[Collected data]
**********

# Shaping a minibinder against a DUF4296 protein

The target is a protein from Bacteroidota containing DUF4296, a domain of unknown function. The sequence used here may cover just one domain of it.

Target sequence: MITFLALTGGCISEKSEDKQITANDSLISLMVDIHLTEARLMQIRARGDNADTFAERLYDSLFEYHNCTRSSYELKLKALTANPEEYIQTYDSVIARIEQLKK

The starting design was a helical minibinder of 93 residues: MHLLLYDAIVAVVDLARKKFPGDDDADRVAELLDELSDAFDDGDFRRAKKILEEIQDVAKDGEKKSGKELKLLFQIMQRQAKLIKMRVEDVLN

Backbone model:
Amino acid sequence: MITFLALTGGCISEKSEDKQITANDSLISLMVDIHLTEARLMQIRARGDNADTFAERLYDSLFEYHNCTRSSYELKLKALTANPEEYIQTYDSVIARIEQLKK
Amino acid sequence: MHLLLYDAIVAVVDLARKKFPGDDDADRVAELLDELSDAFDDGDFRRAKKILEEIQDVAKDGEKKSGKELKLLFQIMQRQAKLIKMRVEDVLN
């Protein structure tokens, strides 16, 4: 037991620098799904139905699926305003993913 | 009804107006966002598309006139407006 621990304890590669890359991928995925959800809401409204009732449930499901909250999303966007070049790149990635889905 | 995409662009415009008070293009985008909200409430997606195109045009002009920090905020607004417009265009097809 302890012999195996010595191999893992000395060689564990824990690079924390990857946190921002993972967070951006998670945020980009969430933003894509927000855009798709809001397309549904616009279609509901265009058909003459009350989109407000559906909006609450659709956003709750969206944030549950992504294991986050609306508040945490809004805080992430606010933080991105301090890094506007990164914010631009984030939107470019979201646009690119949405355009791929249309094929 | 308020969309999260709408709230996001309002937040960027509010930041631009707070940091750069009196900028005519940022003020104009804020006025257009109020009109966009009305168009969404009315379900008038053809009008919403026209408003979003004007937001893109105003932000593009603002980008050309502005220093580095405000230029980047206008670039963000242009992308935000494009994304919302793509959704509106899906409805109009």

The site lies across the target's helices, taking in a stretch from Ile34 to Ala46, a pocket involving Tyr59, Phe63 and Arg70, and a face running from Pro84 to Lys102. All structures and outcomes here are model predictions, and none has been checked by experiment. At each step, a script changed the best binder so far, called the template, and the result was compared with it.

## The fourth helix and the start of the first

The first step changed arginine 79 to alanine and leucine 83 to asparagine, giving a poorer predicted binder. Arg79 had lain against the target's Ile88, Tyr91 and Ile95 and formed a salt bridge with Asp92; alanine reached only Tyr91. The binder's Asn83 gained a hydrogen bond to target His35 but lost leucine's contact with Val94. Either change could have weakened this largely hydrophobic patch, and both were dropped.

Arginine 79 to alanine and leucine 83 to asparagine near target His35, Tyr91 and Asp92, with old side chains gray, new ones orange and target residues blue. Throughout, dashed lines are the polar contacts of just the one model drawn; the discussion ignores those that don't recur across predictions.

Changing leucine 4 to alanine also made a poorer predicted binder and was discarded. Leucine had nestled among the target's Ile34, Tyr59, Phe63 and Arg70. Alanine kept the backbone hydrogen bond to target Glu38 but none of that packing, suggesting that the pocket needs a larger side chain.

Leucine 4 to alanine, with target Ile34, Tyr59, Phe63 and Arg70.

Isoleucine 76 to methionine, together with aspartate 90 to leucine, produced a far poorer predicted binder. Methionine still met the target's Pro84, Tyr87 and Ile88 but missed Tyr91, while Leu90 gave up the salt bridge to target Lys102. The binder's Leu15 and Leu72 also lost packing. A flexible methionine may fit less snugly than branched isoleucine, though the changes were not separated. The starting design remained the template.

**********

Lines after the one containing "The target is" are not wanted; repeat exactly each line above from the first up to and including it.

• _PROBLEM SOLUTION_
# Shaping a minibinder against a DUF4296 protein

The target is a protein from Bacteroidota containing DUF4296, a domain of unknown function. The sequence used here may cover just one domain of it.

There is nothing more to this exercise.